The collection of RWE may be facilitated as a proactive activity to enrich your HTA application or reactively as a requirement from local HTA process. In both cases, IGES can support in collecting RWE: from study conceptualization, study site recruitment, data collection, biostatistical analysis until result presentation and submission in HTA processes. With our in-house CRO and Biostats team we can support you along the way.
Strategic and operational assessment of RWE generation possibilities is vital in shaping a product’s evidence generation program. By combining our vast experience in evidence generation as well as HTA across key European markets with out network of clinical stakeholders, we help our clients understand the possibilities, benefits, but also limitations of RWE generation for medical research as well as HTA.
We develop tailored study concepts with strategic use of RWE for HTA submissions, following methodological requirements of local HTA bodies. We understand RWE generation takes time and can be challenging.
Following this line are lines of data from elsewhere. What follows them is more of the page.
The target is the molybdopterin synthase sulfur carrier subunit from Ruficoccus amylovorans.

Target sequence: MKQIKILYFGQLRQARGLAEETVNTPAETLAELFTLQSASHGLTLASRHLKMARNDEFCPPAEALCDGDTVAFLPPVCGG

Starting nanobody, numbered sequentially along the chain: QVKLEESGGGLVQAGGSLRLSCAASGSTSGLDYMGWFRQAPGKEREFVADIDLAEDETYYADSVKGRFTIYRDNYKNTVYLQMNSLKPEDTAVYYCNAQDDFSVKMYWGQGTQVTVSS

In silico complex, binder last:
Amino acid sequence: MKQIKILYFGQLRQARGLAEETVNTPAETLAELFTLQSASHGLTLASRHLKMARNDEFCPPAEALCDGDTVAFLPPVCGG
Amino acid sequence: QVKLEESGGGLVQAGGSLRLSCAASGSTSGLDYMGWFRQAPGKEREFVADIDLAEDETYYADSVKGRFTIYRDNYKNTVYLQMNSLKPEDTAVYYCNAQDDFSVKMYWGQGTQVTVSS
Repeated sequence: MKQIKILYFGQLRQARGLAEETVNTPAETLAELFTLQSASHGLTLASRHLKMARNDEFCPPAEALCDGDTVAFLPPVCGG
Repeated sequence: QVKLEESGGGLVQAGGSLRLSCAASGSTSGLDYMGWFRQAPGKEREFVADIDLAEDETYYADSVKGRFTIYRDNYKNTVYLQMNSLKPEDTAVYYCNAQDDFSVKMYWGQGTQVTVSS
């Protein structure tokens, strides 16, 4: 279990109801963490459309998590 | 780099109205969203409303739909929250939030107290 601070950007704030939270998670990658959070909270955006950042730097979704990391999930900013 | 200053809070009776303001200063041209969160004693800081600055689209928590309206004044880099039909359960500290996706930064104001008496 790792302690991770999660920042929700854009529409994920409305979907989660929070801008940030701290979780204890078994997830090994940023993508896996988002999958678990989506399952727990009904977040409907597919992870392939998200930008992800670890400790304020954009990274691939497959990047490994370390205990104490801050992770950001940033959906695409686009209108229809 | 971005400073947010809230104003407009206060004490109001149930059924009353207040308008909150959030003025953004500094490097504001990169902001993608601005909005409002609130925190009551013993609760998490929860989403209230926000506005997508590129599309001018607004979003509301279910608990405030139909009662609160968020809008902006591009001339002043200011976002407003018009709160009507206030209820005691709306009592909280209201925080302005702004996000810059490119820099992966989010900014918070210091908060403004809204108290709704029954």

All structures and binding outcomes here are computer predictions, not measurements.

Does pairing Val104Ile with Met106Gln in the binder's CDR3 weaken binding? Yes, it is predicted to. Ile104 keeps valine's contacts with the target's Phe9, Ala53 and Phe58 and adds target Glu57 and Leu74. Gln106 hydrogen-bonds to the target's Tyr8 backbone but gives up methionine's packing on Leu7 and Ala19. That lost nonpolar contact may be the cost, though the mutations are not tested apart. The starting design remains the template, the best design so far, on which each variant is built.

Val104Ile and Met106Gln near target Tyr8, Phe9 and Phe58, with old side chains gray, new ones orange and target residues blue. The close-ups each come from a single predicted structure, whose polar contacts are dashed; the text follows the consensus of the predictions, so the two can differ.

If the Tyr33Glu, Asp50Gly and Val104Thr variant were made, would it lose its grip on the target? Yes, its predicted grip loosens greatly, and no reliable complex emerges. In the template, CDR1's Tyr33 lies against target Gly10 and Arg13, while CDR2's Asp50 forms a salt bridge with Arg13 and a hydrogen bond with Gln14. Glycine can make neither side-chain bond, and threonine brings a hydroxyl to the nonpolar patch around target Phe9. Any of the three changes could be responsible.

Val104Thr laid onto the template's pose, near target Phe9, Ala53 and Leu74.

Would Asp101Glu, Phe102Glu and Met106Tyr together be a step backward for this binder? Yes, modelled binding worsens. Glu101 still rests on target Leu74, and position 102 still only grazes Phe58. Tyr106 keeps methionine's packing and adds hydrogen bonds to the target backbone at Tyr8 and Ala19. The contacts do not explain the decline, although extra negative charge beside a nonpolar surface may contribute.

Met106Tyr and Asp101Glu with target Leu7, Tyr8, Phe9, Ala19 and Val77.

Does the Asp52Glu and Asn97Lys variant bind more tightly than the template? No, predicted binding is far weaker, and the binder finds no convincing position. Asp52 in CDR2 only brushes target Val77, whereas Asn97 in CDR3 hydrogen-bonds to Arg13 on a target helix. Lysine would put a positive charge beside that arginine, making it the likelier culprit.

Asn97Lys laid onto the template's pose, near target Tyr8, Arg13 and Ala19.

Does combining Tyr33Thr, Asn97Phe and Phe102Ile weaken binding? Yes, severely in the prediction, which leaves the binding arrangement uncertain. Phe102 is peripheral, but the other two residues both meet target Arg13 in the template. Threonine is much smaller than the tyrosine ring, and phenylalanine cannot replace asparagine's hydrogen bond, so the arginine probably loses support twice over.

It is thus key to get it right and ensure that the results can be utilized to strengthen a product’s value proposition in HTA and beyond.
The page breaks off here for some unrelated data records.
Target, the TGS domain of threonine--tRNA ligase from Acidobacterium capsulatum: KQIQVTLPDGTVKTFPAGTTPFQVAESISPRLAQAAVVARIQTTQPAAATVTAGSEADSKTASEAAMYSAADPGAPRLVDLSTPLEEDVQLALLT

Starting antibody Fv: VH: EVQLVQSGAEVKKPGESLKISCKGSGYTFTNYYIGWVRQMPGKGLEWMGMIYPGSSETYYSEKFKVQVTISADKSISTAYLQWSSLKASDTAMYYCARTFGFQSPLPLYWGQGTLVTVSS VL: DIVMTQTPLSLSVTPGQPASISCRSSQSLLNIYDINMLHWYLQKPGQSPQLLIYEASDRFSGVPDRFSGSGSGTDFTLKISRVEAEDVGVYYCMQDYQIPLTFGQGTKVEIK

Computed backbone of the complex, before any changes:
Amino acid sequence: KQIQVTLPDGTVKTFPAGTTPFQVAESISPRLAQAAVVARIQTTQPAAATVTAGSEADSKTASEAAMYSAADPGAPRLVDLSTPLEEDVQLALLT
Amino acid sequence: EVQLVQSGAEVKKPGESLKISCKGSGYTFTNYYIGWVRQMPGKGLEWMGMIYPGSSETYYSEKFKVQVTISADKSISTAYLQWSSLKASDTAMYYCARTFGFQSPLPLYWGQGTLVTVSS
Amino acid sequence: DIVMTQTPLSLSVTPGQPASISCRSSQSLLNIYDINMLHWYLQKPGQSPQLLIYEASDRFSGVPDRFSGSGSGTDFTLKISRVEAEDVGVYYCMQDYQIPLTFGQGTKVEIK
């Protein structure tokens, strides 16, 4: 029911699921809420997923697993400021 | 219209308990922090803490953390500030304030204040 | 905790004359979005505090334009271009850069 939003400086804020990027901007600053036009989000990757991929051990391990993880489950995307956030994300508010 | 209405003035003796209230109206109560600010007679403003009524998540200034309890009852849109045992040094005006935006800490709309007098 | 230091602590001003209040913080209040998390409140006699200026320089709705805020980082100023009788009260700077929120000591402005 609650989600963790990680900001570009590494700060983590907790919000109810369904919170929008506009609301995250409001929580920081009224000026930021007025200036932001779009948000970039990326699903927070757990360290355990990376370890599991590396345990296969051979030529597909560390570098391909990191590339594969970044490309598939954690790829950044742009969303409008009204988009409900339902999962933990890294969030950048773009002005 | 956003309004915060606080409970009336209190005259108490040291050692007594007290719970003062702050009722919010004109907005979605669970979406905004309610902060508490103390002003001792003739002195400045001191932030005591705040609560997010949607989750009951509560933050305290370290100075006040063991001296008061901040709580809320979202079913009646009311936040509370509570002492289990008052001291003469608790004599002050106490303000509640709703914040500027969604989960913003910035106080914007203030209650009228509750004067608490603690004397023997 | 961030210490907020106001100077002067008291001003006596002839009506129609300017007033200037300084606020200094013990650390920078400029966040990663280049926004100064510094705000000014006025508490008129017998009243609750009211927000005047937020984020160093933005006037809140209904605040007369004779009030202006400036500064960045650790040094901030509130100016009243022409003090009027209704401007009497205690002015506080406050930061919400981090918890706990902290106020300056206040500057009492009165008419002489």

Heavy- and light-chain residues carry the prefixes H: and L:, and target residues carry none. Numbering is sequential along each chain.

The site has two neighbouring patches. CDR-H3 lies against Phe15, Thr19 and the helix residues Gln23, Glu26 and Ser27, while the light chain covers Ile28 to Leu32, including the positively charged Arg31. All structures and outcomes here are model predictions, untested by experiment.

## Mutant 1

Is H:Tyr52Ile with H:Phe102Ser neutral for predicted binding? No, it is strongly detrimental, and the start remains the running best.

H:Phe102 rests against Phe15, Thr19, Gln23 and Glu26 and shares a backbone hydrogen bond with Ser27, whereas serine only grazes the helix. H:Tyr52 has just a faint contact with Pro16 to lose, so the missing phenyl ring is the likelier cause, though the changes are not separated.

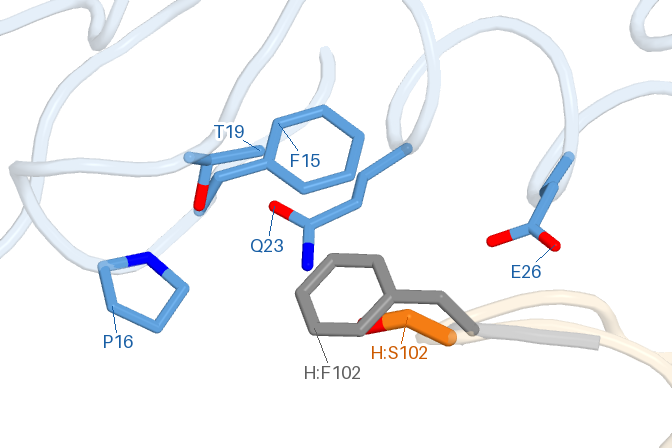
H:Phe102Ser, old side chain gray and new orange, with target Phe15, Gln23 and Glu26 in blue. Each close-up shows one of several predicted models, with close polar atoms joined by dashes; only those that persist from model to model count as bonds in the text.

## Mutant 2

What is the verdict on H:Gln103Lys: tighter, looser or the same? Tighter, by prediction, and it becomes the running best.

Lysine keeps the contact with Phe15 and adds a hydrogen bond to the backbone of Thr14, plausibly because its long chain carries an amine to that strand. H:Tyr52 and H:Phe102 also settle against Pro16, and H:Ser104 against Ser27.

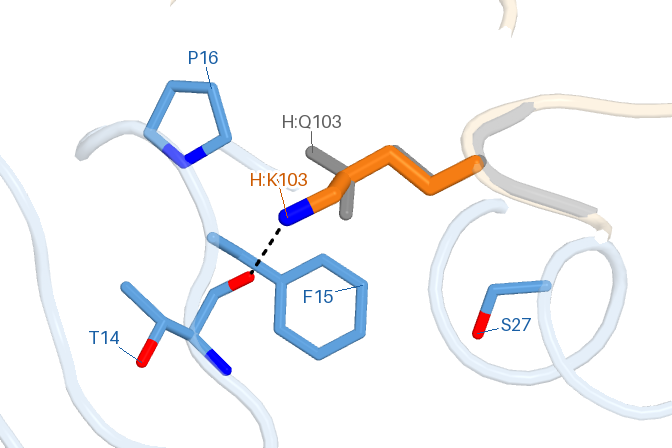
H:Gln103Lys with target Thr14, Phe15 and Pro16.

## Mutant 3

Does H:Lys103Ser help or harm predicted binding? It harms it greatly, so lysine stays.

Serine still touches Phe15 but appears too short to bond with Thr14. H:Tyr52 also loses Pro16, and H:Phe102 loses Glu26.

Individual study concepts for present registry data, as well as concepts for the creation of new or further development of existing registries, including strategies to enhance data quality and minimize missing data.
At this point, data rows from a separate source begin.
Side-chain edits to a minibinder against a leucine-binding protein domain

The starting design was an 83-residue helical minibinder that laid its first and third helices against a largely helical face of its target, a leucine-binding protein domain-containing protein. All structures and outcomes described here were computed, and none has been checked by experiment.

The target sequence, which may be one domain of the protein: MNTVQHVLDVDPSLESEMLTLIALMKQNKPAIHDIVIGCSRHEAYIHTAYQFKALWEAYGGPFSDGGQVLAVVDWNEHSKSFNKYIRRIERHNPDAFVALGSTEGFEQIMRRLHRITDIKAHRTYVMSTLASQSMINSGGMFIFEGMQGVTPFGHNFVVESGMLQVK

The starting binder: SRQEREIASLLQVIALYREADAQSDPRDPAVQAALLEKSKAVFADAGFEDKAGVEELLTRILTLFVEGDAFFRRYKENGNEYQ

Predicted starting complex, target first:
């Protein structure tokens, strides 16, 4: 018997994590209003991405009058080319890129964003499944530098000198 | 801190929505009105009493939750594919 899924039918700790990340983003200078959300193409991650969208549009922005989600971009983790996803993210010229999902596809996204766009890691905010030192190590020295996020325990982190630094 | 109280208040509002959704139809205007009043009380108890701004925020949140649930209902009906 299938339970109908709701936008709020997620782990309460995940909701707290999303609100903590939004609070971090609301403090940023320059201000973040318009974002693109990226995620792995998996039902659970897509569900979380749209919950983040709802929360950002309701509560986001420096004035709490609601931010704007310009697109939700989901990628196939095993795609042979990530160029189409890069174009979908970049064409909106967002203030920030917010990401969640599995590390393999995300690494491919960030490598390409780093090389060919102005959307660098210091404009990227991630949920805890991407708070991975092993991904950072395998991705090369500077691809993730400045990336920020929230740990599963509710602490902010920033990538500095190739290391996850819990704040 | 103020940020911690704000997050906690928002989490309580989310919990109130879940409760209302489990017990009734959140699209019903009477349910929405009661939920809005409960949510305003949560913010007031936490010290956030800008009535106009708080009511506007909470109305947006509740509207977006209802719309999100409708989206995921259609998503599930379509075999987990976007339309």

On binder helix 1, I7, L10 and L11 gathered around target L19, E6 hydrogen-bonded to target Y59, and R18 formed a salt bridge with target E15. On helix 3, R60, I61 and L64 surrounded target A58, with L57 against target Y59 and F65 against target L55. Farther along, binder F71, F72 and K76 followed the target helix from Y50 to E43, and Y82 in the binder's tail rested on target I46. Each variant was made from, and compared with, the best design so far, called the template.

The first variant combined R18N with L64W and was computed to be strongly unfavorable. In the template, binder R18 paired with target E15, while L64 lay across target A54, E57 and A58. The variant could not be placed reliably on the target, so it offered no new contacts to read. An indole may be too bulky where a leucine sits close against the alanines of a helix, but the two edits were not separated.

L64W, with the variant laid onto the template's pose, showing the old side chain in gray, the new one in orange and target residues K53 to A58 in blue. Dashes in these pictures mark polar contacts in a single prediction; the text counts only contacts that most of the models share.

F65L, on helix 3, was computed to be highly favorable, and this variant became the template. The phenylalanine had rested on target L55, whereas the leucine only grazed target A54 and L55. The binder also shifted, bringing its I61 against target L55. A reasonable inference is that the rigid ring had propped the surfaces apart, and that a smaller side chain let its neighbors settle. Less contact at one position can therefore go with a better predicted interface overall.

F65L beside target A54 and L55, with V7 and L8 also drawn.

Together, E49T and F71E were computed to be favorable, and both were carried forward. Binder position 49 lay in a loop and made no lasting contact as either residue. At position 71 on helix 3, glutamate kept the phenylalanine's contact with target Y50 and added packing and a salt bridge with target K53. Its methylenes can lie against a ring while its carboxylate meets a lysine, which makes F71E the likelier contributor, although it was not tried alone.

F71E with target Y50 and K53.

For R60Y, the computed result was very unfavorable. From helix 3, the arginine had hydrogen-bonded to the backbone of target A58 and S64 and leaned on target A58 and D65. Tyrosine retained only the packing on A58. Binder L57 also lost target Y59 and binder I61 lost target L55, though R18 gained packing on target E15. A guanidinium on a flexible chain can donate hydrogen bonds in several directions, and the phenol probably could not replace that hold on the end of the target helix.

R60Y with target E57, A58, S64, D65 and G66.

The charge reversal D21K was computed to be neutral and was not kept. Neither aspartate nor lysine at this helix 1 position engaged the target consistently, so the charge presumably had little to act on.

Data collection from patient charts in the lack of suitable preexisting registry data. The services include the preparation of a study protocol and statistical analysis plan, electronic Case Report (eCRF) development, data management, site selection, Ethics Committee submission, and monitoring.
Studies, in the context of which findings resulting from individuals' treatment with medicinal products are analysed using epidemiological methods; the treatment, including the diagnosis and monitoring, does not follow a predetermined trial protocol but results exclusively from current medical practice.
Implementation of RWE studies, including electronic Case Report Form (eCRF) development, data management, project management and continuous supervision of study progress and data quality. Services can be complemented as required by our full-service in-house Contract Research Organization (CRO) (Clinical Study Group).
Full-service HTA dossier submission including presentation of RWE study results according to HTA requirements. The service includes dossier document preparation, information compilation, interaction with authorities, strategic alignment, post-hoc analyses and extensive procedural support including written statements and oral hearings in the AMNOG procedure. Trainings for oral hearing are offered.
Centralized and comprehensive clinical trial services for the pharmaceutical, biotechnology and medical device industries provided by our in-house Contract Research Organization (CRO). The service includes, but is not limited to, regulatory authority and Ethics Committee submission, study start up at the sites and continuous site support, project management, data management and monitoring of clinical trials of all phases (I-IV) as well as NIS (non-interventional studies) and RWE studies.